Published online Apr 15, 2024. doi: 10.4251/wjgo.v16.i4.1532
Peer-review started: December 5, 2023
First decision: December 14, 2023
Revised: December 29, 2023
Accepted: February 3, 2024
Article in press: February 3, 2024
Published online: April 15, 2024
Peutz-Jeghers syndrome (PJS) is a rare hereditary tumor disease with autosomal dominant inheritance that primarily results from mutations in the STK11 gene. While certain missense variations of the STK11 gene have been identified and classified as pathogenic or likely pathogenic, numerous missense variations still remain as variants of uncertain significance (VUS). This ambiguity makes it challenging to establish the association between these variations and PJS, which poses significant challenges for clinical treatment management and fertility selection.

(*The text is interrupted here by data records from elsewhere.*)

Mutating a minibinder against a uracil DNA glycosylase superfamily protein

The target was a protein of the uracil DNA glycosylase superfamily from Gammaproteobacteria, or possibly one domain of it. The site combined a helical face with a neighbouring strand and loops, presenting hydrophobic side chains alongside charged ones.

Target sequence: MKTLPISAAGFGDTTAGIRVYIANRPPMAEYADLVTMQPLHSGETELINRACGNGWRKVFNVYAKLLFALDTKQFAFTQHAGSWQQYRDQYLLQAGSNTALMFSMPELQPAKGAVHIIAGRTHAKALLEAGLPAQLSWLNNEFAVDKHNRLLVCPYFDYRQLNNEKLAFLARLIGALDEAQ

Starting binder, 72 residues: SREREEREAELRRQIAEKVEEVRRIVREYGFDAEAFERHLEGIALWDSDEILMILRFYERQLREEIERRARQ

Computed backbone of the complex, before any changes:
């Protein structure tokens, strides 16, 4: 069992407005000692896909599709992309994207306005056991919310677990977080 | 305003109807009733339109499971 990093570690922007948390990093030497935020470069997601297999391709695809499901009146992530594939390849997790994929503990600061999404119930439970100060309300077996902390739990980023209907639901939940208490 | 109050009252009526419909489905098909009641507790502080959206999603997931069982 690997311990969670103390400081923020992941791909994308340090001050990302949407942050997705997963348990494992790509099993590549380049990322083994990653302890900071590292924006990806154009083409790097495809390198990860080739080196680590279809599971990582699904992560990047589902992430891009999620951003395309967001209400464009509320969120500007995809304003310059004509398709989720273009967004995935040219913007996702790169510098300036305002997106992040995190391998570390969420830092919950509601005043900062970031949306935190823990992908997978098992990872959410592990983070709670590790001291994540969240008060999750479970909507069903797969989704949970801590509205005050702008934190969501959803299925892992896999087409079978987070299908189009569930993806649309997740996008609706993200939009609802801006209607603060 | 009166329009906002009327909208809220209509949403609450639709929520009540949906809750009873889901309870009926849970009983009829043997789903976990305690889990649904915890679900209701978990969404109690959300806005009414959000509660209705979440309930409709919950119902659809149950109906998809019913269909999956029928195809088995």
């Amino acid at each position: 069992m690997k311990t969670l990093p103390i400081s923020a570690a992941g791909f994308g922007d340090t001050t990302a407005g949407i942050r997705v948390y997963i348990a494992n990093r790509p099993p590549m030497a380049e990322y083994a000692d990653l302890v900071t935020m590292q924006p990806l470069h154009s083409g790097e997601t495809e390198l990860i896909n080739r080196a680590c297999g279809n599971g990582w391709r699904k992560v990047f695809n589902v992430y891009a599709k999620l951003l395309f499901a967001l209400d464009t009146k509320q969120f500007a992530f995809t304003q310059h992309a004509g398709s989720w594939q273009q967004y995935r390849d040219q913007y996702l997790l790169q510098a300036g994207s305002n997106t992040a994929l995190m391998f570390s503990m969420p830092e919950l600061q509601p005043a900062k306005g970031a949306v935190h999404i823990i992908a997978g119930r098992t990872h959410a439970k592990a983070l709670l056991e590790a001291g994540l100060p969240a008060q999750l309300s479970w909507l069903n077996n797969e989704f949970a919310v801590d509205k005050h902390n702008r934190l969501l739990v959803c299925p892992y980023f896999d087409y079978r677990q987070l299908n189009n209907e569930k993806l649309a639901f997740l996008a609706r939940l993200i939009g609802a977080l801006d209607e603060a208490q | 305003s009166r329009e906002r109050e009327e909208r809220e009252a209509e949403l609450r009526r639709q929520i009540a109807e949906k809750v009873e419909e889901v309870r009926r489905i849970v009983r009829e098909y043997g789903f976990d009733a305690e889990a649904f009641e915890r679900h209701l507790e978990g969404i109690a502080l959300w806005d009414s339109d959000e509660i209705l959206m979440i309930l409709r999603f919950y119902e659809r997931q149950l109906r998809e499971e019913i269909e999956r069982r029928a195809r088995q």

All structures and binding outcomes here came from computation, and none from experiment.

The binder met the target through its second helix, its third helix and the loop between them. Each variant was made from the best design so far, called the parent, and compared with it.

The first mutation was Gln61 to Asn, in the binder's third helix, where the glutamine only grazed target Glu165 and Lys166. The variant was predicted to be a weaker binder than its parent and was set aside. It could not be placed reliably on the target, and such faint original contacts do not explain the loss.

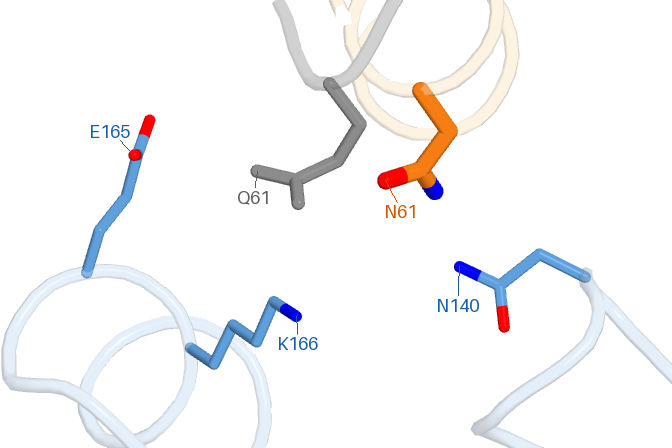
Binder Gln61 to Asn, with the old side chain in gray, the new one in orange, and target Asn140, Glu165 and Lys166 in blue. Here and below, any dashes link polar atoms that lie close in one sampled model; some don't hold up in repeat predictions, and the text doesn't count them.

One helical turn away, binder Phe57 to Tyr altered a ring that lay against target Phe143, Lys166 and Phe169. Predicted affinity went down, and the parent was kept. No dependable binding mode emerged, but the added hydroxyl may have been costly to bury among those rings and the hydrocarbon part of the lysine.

Among the 9 PJS families evaluated at our hospital, 2 patients with PJS were identified as having missense variations through whole-exome sequencing and were classified as VUS. Understanding how the function of STK11 is disrupted may contribute to a better understanding of the pathogenesis of PJS and the molecular mechanisms involved in the carcinogenesis process. Clarifying the pathogenicity of variations can offer patients the most appropriate reproductive guidance.
To clarify the pathogenicity of these two missense variations and to better provide patients with health management and fertility guidance.
This study used whole-exome gene sequencing and Sanger sequencing methods to identify gene variants, combining bioinformatics analysis, quantitative polymerase chain reaction, immunoblotting, immunohistochemistry, and a variety of in vitro and in vivo functional assays to investigate pathogenicity.
Bioinformatics software analysis indicated that these two missense variants are deleterious. The phosphorylation levels of adenosine monophosphate-activated protein kinase (AMPK) and liver kinase B1 in the variant group were significantly lower than those in the wild-type group. Both missense STK11 variants promoted the proliferation of HeLa cells. The expression of phosphorylated-AMPK was significantly lower in PJS patients with a missense variant in gastric, colon, and uterine polyps compared to non-PJS patients. These missense variants inactivate the STK11 gene, disrupting the regulation of downstream AMPK proteins, thereby mediating the occurrence of PJS. As a result, they are interpreted as likely pathogenic, providing valuable information for patients in reproductive decision-making.
These findings provide a basis for further research on and reanalysis of clinical decision making related to rare disease missense VUS.
Further investigation into the role of STK11 gene in mediating PJS is required. Identifying the pathogenicity of more missense VUS is crucial to offer more accurate medical services for patients.